Guerrilla Girls, <i>Benvenuti alla biennale femminista!</i> (from the series "Guerrilla Girls Talk Back: Portfolio 2"), 2005; Lithographic poster, 17 x 11 in.; National Museum of Women in the Arts, Gift of Steven Scott, Baltimore, in honor of Wilhelmina Cole Holladay; © Guerrilla Girls, Courtesy www.guerrillagirls.com

Artists at Work Video Series: Guerrilla Girls

Transcript

( suspenseful music )

[Frida] We’re the Guerrilla Girls.

( exciting rock music )

We’re a bunch of feminist activist artists who expose and protest racism, sexism, corruption, and injustice in the art world and beyond.

( exciting rock music )

[Guerrilla Girl] When you look at our masks, you think of what we stand for, and we stand for the conscience of the art world.

( upbeat dance music )

[Frida] In 1985, we started looking around the art world, and we noticed that almost all the opportunities were going to men, white men. So we decided that we would start asking public questions about why that was.

( exciting rock music )

[Frida] We realized that you have to do something unforgettable in order to change people’s minds,

and we discovered that if we used a provocative headline, a little bit of humor,

( upbeat rock music )

backed up with statistics,

( upbeat rock music )

( slides click )

we had a better chance of getting inside people’s brains and affecting the way they think.

( people chattering )

[Kathe] The minute we put these posters up on the street; people wanted to talk to us.

The Guerrilla Girls.

The Guerrilla Girls.

[Reporter] The Guerrilla Girls.

[TV host] Why are you wearing masks?

[Speaker] Is there friction between the galleries and Guerrilla Girls?

[Reporter] Are you calling for quotas?

[Reporter] What would you say to the man who says, “Go show at the women’s museum”?

[Kathe] Today, museums are trying to change their discriminatory ways. It’s a real sea change starting, but it’s very hard to roll that rock up a hill.

[Frida] Art is expensive. It has become an instrument of capitalism, an instrument of investment.

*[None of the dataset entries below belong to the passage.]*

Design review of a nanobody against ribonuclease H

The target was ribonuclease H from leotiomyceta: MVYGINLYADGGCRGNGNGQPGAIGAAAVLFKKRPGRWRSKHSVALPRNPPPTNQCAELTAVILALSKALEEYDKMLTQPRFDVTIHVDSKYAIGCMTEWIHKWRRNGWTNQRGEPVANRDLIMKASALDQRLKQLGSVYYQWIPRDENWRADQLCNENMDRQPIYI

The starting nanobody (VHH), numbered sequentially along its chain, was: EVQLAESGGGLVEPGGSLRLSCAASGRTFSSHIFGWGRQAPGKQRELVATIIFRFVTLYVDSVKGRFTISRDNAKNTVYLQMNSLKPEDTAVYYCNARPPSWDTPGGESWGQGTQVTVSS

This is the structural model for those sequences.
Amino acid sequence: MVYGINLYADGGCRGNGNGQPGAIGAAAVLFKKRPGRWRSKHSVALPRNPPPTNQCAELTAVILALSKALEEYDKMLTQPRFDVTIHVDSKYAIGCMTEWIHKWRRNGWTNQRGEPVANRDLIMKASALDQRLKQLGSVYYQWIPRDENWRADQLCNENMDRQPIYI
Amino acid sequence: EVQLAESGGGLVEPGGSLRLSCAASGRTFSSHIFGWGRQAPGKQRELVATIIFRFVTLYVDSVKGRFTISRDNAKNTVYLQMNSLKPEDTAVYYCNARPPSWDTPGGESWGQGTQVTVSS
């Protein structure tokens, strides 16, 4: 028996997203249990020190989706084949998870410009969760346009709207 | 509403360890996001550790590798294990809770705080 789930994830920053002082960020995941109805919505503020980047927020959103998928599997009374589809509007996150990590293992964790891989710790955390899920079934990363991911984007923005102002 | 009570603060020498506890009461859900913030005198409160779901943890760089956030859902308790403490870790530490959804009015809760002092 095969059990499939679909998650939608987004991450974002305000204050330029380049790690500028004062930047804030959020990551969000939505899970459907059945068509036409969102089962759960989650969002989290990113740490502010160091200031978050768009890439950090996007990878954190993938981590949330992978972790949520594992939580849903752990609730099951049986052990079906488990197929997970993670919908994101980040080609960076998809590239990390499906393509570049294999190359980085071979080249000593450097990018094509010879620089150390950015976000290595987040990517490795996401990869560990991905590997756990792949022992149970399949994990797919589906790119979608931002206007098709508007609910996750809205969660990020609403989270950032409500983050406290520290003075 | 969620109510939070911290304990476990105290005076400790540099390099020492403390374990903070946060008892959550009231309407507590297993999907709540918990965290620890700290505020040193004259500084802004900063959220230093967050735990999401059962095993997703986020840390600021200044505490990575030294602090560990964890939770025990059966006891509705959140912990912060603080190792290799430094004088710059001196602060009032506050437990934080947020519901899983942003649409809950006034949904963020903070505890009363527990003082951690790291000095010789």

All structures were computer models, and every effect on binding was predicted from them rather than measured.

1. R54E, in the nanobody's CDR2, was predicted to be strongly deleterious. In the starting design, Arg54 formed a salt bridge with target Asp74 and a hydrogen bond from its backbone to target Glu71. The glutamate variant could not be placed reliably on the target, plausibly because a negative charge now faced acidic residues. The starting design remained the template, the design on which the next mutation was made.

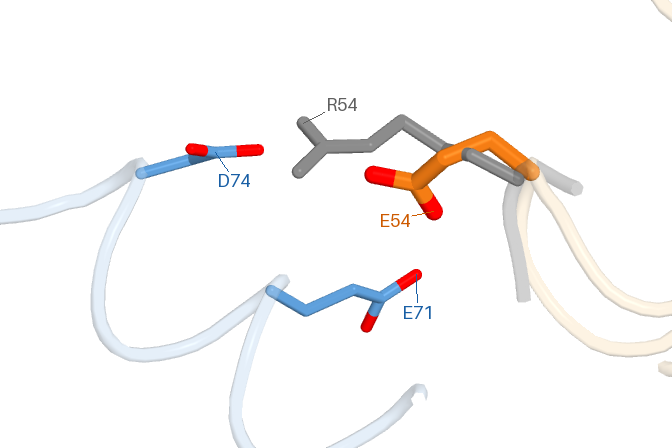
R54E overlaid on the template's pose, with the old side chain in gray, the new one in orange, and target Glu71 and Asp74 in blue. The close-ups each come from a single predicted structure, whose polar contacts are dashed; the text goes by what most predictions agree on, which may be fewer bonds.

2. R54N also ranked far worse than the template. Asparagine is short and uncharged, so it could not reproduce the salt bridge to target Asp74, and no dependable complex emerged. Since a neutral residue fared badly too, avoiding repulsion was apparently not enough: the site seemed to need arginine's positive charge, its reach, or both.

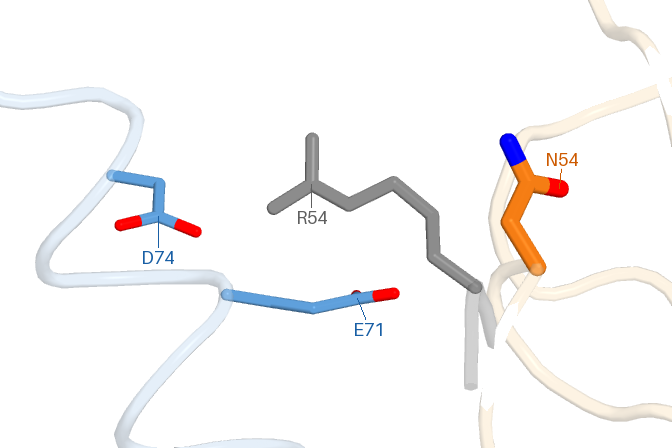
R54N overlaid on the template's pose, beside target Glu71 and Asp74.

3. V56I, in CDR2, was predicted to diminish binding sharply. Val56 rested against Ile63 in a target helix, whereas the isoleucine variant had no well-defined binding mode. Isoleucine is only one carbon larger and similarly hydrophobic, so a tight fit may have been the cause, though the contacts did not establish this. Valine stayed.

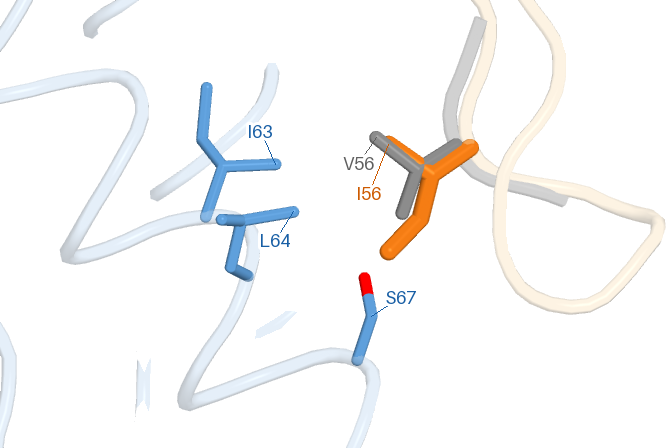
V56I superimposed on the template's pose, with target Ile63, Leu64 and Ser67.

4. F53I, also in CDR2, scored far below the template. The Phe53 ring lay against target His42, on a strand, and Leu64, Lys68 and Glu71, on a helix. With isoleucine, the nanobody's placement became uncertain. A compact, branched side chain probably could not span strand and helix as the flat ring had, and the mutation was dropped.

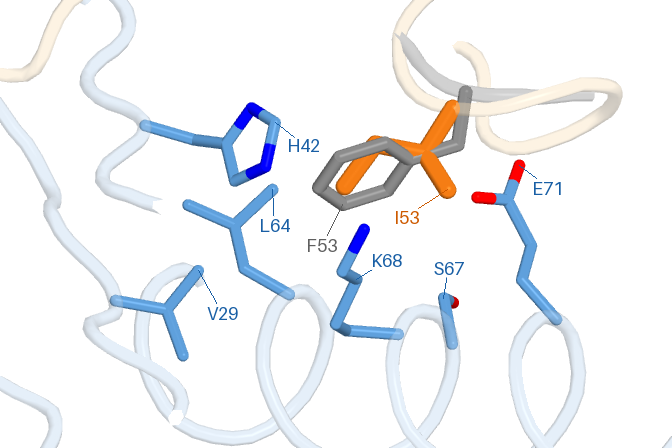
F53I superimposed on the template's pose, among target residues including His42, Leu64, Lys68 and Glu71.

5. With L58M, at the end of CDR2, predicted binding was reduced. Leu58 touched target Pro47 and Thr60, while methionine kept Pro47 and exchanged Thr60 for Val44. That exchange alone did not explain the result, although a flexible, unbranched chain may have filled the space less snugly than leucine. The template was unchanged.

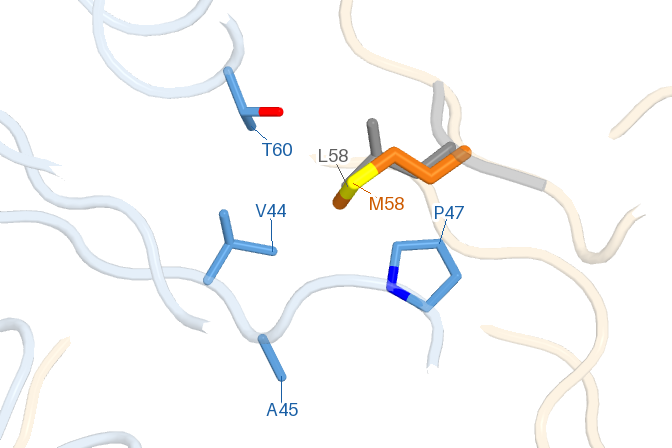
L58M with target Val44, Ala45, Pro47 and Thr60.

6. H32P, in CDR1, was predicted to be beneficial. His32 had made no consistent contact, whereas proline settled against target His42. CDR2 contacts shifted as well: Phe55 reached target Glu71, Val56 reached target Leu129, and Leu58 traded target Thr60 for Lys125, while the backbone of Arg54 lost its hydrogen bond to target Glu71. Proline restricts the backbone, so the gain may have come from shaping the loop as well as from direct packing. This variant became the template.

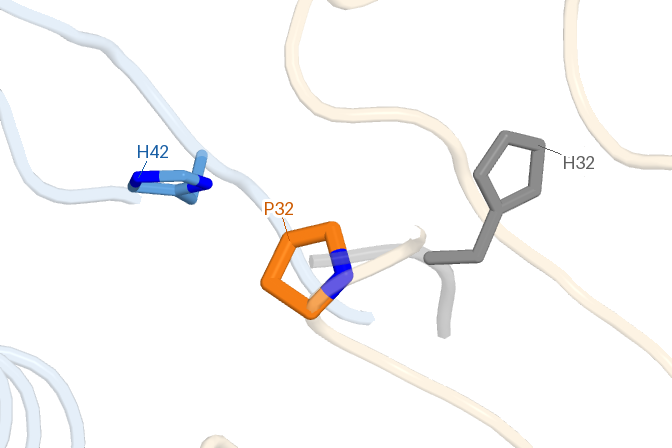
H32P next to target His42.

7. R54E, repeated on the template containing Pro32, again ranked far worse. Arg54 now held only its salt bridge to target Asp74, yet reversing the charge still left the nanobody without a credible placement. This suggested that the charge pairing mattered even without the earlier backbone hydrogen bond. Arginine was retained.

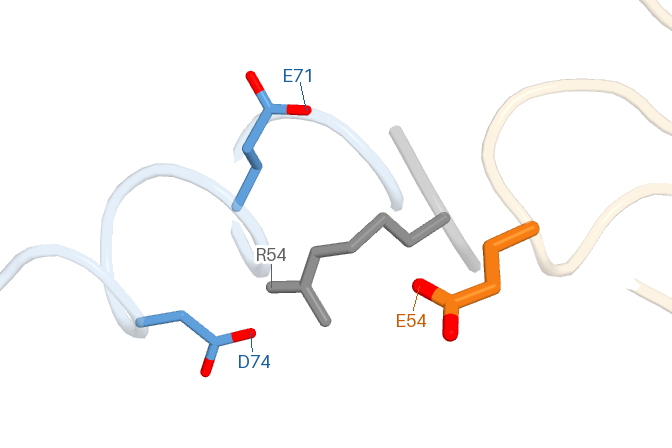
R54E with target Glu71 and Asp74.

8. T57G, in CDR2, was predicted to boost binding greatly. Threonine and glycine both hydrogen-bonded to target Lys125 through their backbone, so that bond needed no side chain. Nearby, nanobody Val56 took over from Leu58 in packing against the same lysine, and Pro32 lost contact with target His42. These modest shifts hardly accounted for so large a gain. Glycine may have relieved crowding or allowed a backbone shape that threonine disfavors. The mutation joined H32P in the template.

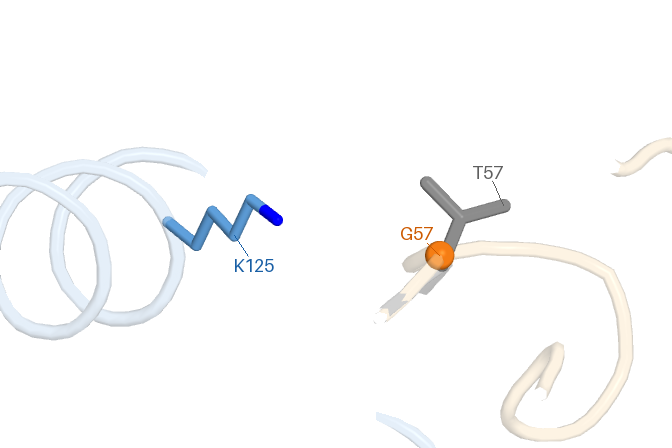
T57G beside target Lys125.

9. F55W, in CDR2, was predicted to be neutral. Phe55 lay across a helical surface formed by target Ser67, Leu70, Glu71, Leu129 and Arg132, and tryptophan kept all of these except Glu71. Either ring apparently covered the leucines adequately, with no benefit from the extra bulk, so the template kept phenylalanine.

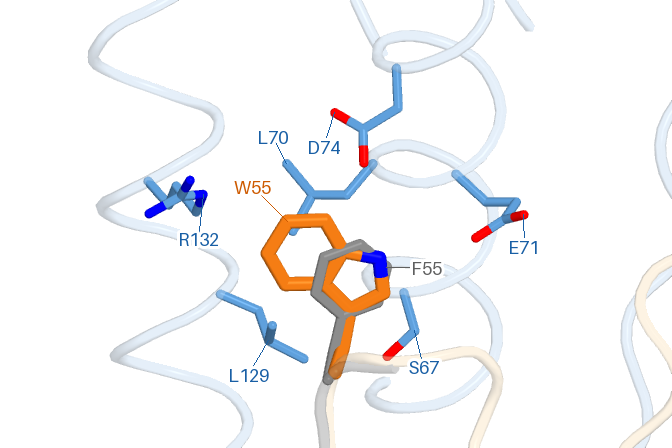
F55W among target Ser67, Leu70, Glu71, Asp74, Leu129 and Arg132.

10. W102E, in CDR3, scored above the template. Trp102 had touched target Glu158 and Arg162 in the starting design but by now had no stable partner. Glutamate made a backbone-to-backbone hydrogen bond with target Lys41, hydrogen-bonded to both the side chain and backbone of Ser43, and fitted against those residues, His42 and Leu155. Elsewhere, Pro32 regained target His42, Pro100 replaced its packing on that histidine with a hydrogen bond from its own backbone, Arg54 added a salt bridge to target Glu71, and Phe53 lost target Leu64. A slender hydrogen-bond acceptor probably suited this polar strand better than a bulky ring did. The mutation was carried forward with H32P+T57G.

Even when they start to show more women and artists of color, unfortunately, they show the same artists over and over again, as opposed to showing a broader, richer history of art.

[Kathe] I think museums used to be the authority. We don’t have that idea anymore.

[Frida] You don’t have to accept everything that’s in a museum; you don’t have to like it, and you certainly don’t have to appreciate it. You can use it to provoke your thinking and then ask questions.

( bright music )

[Frida] When we started, people would ask us, “What do you think about the National Museum of Women in the Arts?” Well, until we don’t need them, we need them.

( bright music )

[Kathe] We have an amazing, creative, diverse culture.

You can’t stop artists.

Even if they don’t become superstars, you can’t stop them from doing their work.

Of course, be critical of the system, but be really open to the art.